_Assigned task:_ Work through the listing below and state how many of its lines hold the word "transferase". Give no other output.
────
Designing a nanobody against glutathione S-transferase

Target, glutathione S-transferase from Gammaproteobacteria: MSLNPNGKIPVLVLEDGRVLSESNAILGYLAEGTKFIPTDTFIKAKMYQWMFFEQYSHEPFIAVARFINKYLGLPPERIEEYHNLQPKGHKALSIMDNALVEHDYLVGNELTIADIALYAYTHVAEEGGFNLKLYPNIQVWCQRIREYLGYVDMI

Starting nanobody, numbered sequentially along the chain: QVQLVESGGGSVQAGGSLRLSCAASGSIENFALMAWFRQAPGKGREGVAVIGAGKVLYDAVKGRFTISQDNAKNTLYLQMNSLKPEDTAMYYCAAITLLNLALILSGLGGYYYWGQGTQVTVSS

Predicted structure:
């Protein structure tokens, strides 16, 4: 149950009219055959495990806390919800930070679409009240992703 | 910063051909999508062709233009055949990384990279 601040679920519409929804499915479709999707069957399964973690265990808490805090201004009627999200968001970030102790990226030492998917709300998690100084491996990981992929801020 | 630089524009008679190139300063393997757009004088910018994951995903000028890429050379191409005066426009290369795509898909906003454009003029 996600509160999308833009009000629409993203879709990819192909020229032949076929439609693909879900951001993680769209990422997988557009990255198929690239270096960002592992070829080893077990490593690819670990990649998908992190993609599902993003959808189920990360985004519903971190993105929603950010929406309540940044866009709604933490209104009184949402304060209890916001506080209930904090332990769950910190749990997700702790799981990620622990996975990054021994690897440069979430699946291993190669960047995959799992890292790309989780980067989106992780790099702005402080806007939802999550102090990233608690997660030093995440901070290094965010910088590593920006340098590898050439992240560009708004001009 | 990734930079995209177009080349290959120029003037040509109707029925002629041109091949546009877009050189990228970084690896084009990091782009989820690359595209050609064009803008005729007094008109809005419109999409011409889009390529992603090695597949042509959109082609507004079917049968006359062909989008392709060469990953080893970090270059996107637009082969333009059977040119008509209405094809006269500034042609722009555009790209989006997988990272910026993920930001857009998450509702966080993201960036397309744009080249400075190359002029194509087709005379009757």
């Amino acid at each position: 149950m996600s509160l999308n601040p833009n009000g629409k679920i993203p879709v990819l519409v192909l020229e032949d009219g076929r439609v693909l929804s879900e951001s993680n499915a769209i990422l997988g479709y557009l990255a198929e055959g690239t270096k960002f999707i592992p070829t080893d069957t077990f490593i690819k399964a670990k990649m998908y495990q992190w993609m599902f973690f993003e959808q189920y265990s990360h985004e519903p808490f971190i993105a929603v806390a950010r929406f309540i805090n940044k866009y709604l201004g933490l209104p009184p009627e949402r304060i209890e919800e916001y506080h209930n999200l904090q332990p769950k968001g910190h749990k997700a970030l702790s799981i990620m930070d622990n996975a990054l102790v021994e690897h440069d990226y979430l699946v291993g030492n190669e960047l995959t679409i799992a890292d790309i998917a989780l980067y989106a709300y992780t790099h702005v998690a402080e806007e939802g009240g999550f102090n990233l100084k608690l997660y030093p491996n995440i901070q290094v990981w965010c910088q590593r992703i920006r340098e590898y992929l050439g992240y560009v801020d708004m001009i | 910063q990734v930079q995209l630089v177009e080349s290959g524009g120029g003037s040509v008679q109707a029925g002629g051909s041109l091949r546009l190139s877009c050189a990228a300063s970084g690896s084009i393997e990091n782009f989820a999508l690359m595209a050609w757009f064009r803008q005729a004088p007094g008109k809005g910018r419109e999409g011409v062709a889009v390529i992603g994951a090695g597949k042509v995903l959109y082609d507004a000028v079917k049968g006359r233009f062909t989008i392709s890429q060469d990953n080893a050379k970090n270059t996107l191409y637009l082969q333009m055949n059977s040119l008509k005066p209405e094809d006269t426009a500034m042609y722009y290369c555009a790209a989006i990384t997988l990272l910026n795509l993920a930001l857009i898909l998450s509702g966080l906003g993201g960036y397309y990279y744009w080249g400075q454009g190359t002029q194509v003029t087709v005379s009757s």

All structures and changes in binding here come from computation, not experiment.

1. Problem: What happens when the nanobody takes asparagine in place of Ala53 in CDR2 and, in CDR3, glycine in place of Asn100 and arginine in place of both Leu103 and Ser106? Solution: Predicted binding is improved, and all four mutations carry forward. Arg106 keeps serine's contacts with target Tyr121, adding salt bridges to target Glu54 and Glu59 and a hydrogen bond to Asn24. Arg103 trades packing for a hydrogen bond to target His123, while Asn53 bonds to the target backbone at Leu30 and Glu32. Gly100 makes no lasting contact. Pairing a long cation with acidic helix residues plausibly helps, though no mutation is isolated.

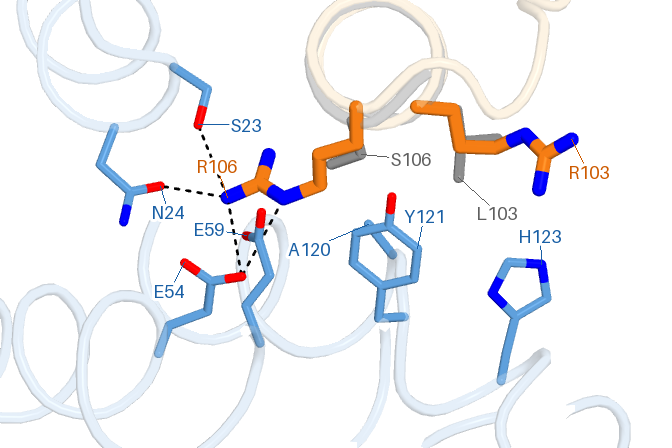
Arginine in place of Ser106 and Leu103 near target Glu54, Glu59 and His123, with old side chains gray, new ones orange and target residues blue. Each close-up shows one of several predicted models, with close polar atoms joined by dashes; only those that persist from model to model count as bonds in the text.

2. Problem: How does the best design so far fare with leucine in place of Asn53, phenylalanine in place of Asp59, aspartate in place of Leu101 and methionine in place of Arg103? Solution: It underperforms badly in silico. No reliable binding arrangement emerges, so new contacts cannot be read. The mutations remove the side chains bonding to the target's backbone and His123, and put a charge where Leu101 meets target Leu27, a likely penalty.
────
_Output below:_ 2